> WHAT IS REQUIRED: Each entry needs to be retyped exactly.

> Records drawn from a dataset:
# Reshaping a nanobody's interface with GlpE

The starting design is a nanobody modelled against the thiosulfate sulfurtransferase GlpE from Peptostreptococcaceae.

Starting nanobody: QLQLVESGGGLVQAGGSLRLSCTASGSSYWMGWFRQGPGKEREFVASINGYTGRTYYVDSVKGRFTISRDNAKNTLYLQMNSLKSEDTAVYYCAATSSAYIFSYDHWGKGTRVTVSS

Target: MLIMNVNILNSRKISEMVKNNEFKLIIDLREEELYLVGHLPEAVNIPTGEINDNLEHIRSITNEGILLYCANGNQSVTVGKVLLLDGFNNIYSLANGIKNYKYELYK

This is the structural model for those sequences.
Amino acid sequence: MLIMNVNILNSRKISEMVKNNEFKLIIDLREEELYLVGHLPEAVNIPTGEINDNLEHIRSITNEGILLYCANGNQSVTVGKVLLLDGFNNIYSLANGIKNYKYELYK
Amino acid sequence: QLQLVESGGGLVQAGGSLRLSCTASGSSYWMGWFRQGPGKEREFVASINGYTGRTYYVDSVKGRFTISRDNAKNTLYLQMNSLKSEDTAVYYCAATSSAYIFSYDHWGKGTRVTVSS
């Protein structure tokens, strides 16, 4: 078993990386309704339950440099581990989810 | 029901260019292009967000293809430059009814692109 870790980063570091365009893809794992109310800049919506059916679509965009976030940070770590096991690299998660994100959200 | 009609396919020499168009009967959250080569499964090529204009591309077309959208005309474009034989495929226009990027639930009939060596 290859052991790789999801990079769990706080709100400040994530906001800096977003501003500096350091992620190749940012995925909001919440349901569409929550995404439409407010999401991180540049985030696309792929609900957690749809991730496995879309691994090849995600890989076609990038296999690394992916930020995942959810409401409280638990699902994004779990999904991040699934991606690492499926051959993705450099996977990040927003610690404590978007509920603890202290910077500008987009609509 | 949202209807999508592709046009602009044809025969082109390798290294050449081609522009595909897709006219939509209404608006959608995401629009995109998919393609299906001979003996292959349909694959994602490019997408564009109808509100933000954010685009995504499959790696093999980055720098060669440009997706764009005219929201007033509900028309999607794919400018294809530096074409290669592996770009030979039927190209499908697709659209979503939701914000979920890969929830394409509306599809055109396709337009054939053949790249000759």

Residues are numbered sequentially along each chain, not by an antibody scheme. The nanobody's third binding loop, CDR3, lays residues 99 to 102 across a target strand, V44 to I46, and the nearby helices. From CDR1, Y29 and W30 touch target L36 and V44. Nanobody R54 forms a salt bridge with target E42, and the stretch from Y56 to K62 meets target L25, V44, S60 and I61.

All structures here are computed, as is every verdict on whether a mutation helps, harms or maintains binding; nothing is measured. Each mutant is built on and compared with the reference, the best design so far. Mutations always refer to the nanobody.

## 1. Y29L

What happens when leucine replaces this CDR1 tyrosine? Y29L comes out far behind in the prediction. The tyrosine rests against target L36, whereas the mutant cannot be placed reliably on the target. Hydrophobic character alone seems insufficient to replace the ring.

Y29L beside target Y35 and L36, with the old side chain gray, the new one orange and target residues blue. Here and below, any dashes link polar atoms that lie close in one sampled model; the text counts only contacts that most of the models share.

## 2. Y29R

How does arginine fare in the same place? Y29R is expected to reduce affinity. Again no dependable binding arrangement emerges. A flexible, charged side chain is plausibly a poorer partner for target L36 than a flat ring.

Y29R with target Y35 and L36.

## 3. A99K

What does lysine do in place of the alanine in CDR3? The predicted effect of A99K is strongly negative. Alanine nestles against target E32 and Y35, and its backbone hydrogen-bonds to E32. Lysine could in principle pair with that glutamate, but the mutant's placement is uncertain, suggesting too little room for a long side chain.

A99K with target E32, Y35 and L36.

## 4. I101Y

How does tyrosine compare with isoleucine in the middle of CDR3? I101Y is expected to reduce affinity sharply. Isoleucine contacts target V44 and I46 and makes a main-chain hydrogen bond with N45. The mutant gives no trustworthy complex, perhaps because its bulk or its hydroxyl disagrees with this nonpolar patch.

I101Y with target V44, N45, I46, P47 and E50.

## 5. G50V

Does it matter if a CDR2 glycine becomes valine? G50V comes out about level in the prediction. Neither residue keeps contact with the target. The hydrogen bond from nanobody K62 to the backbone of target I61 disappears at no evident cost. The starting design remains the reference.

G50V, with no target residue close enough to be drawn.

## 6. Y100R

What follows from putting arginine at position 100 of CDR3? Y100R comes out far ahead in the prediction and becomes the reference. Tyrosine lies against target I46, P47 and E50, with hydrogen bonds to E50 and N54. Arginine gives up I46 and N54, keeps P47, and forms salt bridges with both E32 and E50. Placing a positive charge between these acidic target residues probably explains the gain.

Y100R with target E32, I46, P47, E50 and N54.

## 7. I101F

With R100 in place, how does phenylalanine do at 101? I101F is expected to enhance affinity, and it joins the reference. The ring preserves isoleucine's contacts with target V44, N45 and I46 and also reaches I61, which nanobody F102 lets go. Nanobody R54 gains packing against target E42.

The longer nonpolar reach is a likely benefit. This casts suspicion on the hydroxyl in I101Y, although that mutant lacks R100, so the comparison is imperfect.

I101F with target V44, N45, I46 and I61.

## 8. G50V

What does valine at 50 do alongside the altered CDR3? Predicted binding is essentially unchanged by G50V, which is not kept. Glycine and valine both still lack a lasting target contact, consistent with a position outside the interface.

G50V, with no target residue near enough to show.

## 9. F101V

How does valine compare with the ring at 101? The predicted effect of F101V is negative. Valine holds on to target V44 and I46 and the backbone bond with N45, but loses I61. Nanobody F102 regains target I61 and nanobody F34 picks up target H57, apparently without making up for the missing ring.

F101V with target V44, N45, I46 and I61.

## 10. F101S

> WRITTEN RESPONSE:
# Reshaping a nanobody's interface with GlpE

The starting design is a nanobody modelled against the thiosulfate sulfurtransferase GlpE from Peptostreptococcaceae.

Starting nanobody: QLQLVESGGGLVQAGGSLRLSCTASGSSYWMGWFRQGPGKEREFVASINGYTGRTYYVDSVKGRFTISRDNAKNTLYLQMNSLKSEDTAVYYCAATSSAYIFSYDHWGKGTRVTVSS

Target: MLIMNVNILNSRKISEMVKNNEFKLIIDLREEELYLVGHLPEAVNIPTGEINDNLEHIRSITNEGILLYCANGNQSVTVGKVLLLDGFNNIYSLANGIKNYKYELYK

This is the structural model for those sequences.
Amino acid sequence: MLIMNVNILNSRKISEMVKNNEFKLIIDLREEELYLVGHLPEAVNIPTGEINDNLEHIRSITNEGILLYCANGNQSVTVGKVLLLDGFNNIYSLANGIKNYKYELYK
Amino acid sequence: QLQLVESGGGLVQAGGSLRLSCTASGSSYWMGWFRQGPGKEREFVASINGYTGRTYYVDSVKGRFTISRDNAKNTLYLQMNSLKSEDTAVYYCAATSSAYIFSYDHWGKGTRVTVSS
């Protein structure tokens, strides 16, 4: 078993990386309704339950440099581990989810 | 029901260019292009967000293809430059009814692109 870790980063570091365009893809794992109310800049919506059916679509965009976030940070770590096991690299998660994100959200 | 009609396919020499168009009967959250080569499964090529204009591309077309959208005309474009034989495929226009990027639930009939060596 290859052991790789999801990079769990706080709100400040994530906001800096977003501003500096350091992620190749940012995925909001919440349901569409929550995404439409407010999401991180540049985030696309792929609900957690749809991730496995879309691994090849995600890989076609990038296999690394992916930020995942959810409401409280638990699902994004779990999904991040699934991606690492499926051959993705450099996977990040927003610690404590978007509920603890202290910077500008987009609509 | 949202209807999508592709046009602009044809025969082109390798290294050449081609522009595909897709006219939509209404608006959608995401629009995109998919393609299906001979003996292959349909694959994602490019997408564009109808509100933000954010685009995504499959790696093999980055720098060669440009997706764009005219929201007033509900028309999607794919400018294809530096074409290669592996770009030979039927190209499908697709659209979503939701914000979920890969929830394409509306599809055109396709337009054939053949790249000759």

Residues are numbered sequentially along each chain, not by an antibody scheme. The nanobody's third binding loop, CDR3, lays residues 99 to 102 across a target strand, V44 to I46, and the nearby helices. From CDR1, Y29 and W30 touch target L36 and V44. Nanobody R54 forms a salt bridge with target E42, and the stretch from Y56 to K62 meets target L25, V44, S60 and I61.

All structures here are computed, as is every verdict on whether a mutation helps, harms or maintains binding; nothing is measured. Each mutant is built on and compared with the reference, the best design so far. Mutations always refer to the nanobody.

## 1. Y29L

What happens when leucine replaces this CDR1 tyrosine? Y29L comes out far behind in the prediction. The tyrosine rests against target L36, whereas the mutant cannot be placed reliably on the target. Hydrophobic character alone seems insufficient to replace the ring.

Y29L beside target Y35 and L36, with the old side chain gray, the new one orange and target residues blue. Here and below, any dashes link polar atoms that lie close in one sampled model; the text counts only contacts that most of the models share.

## 2. Y29R

How does arginine fare in the same place? Y29R is expected to reduce affinity. Again no dependable binding arrangement emerges. A flexible, charged side chain is plausibly a poorer partner for target L36 than a flat ring.

Y29R with target Y35 and L36.

## 3. A99K

What does lysine do in place of the alanine in CDR3? The predicted effect of A99K is strongly negative. Alanine nestles against target E32 and Y35, and its backbone hydrogen-bonds to E32. Lysine could in principle pair with that glutamate, but the mutant's placement is uncertain, suggesting too little room for a long side chain.

A99K with target E32, Y35 and L36.

## 4. I101Y

How does tyrosine compare with isoleucine in the middle of CDR3? I101Y is expected to reduce affinity sharply. Isoleucine contacts target V44 and I46 and makes a main-chain hydrogen bond with N45. The mutant gives no trustworthy complex, perhaps because its bulk or its hydroxyl disagrees with this nonpolar patch.

I101Y with target V44, N45, I46, P47 and E50.

## 5. G50V

Does it matter if a CDR2 glycine becomes valine? G50V comes out about level in the prediction. Neither residue keeps contact with the target. The hydrogen bond from nanobody K62 to the backbone of target I61 disappears at no evident cost. The starting design remains the reference.

G50V, with no target residue close enough to be drawn.

## 6. Y100R

What follows from putting arginine at position 100 of CDR3? Y100R comes out far ahead in the prediction and becomes the reference. Tyrosine lies against target I46, P47 and E50, with hydrogen bonds to E50 and N54. Arginine gives up I46 and N54, keeps P47, and forms salt bridges with both E32 and E50. Placing a positive charge between these acidic target residues probably explains the gain.

Y100R with target E32, I46, P47, E50 and N54.

## 7. I101F

With R100 in place, how does phenylalanine do at 101? I101F is expected to enhance affinity, and it joins the reference. The ring preserves isoleucine's contacts with target V44, N45 and I46 and also reaches I61, which nanobody F102 lets go. Nanobody R54 gains packing against target E42.

The longer nonpolar reach is a likely benefit. This casts suspicion on the hydroxyl in I101Y, although that mutant lacks R100, so the comparison is imperfect.

I101F with target V44, N45, I46 and I61.

## 8. G50V

What does valine at 50 do alongside the altered CDR3? Predicted binding is essentially unchanged by G50V, which is not kept. Glycine and valine both still lack a lasting target contact, consistent with a position outside the interface.

G50V, with no target residue near enough to show.

## 9. F101V

How does valine compare with the ring at 101? The predicted effect of F101V is negative. Valine holds on to target V44 and I46 and the backbone bond with N45, but loses I61. Nanobody F102 regains target I61 and nanobody F34 picks up target H57, apparently without making up for the missing ring.

F101V with target V44, N45, I46 and I61.

## 10. F101S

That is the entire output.